Deep Tech at Duke Funds Four AI for Metascience Projects Through OpenAI Partnership
Deep Tech @ Duke University is excited to announce the four research projects that we are funding through the Artificial Intelligence (AI) for Metascience research program. Duke has partnered with OpenAI to establish this program, which explores how AI can accelerate scientific discovery through multidisciplinary collaborations.
Deep Tech released a Request for Proposals (RFP) on March 27th and received a large number of strong proposals, all reflecting a commitment to advancing metascience. After careful review within our Deep Tech Team —David Hoffman, Buz Waitzkin, and Merritt Cahoon —along with our faculty advisory committee, which includes Nita Farahany, Ashish Anora, Evan Levine, and Brandon Garrett, we selected four projects to fund. Due to limited resources, many excellent proposals could not be supported. We are grateful to all who submitted and look forward to future opportunities to collaborate.
We also extend our sincere thanks to OpenAI for funding this research program and supporting the advancement of interdisciplinary scientific discovery.
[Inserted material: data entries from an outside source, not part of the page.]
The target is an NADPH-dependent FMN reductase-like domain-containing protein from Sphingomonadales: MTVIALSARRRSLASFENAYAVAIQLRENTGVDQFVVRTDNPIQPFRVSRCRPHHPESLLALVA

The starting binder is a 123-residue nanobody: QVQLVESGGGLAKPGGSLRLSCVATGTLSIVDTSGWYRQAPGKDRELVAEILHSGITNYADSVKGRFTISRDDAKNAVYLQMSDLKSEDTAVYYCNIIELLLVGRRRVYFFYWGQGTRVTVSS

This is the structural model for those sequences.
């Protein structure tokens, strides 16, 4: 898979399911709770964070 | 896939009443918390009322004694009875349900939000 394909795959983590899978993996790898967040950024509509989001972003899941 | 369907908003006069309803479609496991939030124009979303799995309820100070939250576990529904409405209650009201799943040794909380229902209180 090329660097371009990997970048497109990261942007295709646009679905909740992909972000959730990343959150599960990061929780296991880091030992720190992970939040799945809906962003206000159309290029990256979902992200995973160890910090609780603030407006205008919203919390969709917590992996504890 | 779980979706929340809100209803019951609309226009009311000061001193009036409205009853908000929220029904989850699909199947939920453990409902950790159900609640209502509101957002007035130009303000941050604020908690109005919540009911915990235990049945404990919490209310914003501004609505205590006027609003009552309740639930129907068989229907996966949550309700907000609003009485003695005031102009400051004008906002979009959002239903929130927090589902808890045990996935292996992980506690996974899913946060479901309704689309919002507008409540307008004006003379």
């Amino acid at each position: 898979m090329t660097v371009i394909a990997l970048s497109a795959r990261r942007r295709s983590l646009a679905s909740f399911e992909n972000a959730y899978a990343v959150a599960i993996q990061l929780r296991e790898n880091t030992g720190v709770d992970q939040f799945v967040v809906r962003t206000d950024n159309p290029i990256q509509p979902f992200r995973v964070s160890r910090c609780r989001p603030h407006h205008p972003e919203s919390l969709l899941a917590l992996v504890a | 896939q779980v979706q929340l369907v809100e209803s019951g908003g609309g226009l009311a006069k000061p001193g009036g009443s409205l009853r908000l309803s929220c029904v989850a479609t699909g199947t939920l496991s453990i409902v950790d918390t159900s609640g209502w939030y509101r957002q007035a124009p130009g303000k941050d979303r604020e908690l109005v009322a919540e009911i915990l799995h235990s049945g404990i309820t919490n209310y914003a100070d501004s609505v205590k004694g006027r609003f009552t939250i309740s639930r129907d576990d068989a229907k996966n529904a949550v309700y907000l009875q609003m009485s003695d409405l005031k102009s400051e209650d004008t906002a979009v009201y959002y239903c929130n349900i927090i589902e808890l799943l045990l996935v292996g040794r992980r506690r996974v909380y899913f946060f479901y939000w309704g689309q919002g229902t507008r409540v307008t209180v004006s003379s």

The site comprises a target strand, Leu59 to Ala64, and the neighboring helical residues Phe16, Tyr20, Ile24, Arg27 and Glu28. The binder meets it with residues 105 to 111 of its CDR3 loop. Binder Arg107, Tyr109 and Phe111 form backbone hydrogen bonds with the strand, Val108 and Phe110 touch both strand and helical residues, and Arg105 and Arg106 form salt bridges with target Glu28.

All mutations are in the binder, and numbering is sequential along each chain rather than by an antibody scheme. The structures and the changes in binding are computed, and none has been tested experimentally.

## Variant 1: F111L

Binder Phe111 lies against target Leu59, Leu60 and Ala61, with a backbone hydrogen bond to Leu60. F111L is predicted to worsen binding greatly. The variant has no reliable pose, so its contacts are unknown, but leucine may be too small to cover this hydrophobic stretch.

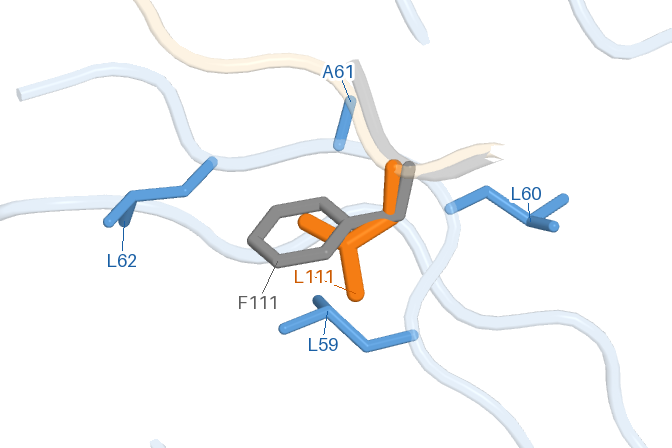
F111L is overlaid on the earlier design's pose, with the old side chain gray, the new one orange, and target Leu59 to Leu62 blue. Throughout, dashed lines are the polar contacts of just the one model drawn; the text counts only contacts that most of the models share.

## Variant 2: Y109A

The selected projects stood out for their potential to meaningfully advance metascience through innovative uses of AI, strong interdisciplinary collaboration, and clear plans for real-world testing and public benefit. The four projects represent a broad range of Duke departments and schools working on AI—including Pratt, Fuqua, Nicholas, Sanford, Medicine, Computer Science, Biostatistics and Bioinformatics, and Philosophy. We look forward to supporting these research teams as they advance their work.
Consilience: AI-Augmented Interdisciplinary Research
Principal Investigator: Brinnae Bent
Team Members: Chris Bail, Boyuan Chen, Walter Sinnott-Armstrong, David Johnston, Lee Tiedrich
Scientific progress often depends on insights that bridge multiple fields, yet collaboration across disciplines is frequently hindered by jargon, differing methods, and siloed knowledge. This project introduces Consilience, a voice-based AI system that actively supports cross-disciplinary collaboration by translating terminology, prompting reflection, and surfacing novel research connections in real time. Consilience will be evaluated during a university hackathon, where the system will engage with teams of graduate students from diverse fields, guiding their conversations and helping them synthesize interdisciplinary research proposals. Through a randomized controlled trial, we will evaluate the extent to which Consilience can facilitate deeper understanding, more effective communication, and the generation of innovative ideas across disciplines.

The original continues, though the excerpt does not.